[Collection entries]
----

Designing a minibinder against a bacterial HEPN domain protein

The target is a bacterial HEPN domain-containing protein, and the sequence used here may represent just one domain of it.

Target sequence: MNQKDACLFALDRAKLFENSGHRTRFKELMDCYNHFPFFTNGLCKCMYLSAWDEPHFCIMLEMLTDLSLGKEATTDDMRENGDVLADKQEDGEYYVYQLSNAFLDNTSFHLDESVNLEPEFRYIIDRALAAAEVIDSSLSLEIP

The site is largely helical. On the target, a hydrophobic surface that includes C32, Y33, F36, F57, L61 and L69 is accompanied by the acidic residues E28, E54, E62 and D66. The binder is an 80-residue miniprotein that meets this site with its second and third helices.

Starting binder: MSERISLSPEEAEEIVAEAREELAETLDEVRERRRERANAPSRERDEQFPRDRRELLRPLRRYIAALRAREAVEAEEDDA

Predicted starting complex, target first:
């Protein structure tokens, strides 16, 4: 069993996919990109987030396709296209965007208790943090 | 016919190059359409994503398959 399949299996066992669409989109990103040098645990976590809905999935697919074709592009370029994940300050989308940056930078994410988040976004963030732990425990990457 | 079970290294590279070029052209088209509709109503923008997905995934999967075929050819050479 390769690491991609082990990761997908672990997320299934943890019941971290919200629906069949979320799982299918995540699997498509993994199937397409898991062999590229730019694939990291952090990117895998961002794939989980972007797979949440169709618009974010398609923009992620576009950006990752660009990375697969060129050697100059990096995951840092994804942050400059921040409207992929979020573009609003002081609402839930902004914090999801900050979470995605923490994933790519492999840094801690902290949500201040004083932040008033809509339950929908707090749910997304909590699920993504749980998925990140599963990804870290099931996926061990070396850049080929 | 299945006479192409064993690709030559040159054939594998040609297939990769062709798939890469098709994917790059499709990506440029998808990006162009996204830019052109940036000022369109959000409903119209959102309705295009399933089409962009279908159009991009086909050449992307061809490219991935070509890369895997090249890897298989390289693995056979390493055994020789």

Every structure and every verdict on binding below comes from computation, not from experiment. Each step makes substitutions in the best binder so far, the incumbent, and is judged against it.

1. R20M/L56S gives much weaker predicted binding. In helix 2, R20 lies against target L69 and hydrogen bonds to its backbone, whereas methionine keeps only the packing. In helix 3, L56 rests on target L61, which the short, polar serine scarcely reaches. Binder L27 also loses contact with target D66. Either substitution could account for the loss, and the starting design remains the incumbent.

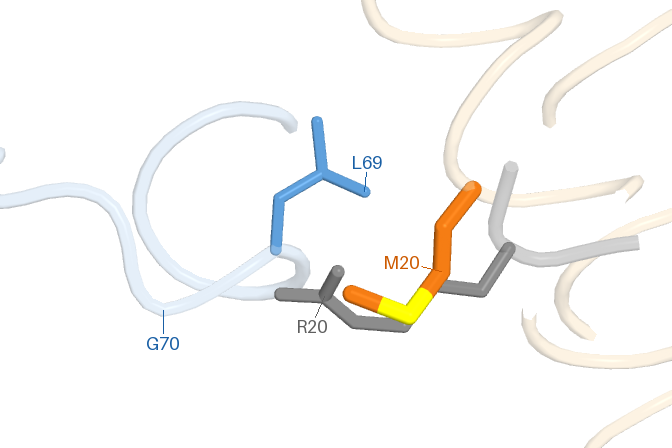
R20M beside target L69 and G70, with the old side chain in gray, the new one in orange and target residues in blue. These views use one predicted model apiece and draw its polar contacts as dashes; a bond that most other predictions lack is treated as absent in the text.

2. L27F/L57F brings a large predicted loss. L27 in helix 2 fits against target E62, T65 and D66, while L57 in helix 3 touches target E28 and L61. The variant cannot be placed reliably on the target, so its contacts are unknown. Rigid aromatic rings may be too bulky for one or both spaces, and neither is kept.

----

*PROBLEM*
In the entries above, one line contains "The target is" and another contains "Predicted starting complex, target". Reproduce exactly those two lines and the lines between them, nothing else.

*SOLUTION TO THIS TASK*
The target is a bacterial HEPN domain-containing protein, and the sequence used here may represent just one domain of it.

Target sequence: MNQKDACLFALDRAKLFENSGHRTRFKELMDCYNHFPFFTNGLCKCMYLSAWDEPHFCIMLEMLTDLSLGKEATTDDMRENGDVLADKQEDGEYYVYQLSNAFLDNTSFHLDESVNLEPEFRYIIDRALAAAEVIDSSLSLEIP

The site is largely helical. On the target, a hydrophobic surface that includes C32, Y33, F36, F57, L61 and L69 is accompanied by the acidic residues E28, E54, E62 and D66. The binder is an 80-residue miniprotein that meets this site with its second and third helices.

Starting binder: MSERISLSPEEAEEIVAEAREELAETLDEVRERRRERANAPSRERDEQFPRDRRELLRPLRRYIAALRAREAVEAEEDDA

Predicted starting complex, target first:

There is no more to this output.